• **Stored data**:
BEGIN

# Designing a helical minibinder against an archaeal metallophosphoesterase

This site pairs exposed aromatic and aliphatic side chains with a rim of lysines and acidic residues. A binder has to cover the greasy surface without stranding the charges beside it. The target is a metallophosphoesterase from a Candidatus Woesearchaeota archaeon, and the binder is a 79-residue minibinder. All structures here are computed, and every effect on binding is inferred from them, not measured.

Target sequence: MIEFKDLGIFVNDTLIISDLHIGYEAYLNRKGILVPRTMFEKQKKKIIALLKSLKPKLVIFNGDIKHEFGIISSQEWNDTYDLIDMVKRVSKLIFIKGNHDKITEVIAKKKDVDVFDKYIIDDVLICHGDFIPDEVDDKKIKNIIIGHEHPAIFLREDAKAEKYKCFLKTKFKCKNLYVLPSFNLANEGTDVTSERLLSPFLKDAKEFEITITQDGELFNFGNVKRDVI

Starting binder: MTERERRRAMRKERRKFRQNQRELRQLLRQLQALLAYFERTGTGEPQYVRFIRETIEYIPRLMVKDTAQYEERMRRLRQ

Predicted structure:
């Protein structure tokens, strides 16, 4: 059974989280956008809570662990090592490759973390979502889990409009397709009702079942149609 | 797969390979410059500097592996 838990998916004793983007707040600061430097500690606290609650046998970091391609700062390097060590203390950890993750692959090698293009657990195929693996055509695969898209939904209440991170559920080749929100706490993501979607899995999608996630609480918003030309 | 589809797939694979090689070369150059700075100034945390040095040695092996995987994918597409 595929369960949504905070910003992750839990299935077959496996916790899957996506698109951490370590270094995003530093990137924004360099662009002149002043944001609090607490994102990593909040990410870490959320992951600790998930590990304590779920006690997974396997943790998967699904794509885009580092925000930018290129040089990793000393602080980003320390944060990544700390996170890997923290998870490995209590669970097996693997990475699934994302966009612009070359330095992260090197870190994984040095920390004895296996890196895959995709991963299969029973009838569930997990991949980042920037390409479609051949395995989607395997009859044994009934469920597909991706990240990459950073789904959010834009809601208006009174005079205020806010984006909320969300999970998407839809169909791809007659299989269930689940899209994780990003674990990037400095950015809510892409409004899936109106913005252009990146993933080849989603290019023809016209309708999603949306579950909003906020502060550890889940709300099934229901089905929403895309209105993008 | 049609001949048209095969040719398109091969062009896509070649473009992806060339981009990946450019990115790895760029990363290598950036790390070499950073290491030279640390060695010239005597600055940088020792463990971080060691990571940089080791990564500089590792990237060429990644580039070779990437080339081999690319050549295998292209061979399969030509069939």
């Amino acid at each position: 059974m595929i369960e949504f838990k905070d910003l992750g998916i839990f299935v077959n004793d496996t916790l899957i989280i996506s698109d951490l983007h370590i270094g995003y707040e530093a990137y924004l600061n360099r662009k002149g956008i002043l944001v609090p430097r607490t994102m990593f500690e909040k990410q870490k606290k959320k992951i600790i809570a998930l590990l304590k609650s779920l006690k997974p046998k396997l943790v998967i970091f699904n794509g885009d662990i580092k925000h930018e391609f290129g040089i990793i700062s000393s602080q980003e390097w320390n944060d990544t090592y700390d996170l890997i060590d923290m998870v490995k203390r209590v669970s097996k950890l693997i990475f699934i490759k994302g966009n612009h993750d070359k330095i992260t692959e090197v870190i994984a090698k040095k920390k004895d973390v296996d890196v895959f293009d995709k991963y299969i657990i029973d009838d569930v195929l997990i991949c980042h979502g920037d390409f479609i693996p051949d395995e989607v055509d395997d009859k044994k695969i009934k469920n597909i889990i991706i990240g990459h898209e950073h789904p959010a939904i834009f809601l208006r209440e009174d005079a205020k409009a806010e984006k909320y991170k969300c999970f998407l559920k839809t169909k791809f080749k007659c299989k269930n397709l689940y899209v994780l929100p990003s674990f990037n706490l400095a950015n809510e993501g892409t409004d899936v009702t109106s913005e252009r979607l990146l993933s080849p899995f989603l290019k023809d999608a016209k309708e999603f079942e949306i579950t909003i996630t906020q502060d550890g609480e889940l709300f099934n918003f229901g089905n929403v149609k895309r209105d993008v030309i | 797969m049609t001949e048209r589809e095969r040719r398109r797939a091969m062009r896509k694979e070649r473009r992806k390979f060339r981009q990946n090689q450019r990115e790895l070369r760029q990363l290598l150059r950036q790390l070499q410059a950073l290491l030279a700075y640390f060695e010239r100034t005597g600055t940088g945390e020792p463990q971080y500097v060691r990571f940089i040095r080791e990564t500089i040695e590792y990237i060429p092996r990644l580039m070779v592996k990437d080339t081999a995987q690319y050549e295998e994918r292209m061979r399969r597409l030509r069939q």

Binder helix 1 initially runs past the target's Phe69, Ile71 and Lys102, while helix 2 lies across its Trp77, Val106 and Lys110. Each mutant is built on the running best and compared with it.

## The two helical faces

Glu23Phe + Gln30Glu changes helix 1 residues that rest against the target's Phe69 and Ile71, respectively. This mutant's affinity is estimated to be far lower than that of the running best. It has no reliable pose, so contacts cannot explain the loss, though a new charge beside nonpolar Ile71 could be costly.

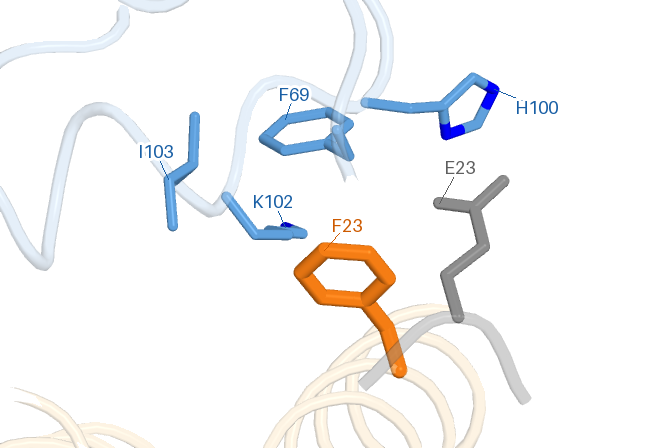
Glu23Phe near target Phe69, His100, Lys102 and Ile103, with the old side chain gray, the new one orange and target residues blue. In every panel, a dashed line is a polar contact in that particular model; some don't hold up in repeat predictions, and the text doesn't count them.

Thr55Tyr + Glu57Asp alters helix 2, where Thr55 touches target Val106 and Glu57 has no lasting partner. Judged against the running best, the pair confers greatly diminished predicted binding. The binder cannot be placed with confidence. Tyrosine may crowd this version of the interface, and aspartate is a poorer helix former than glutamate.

END

• **What is needed**: Return all lines of the material that have "helical" in them.

• **Completed exercise**:
# Designing a helical minibinder against an archaeal metallophosphoesterase
## The two helical faces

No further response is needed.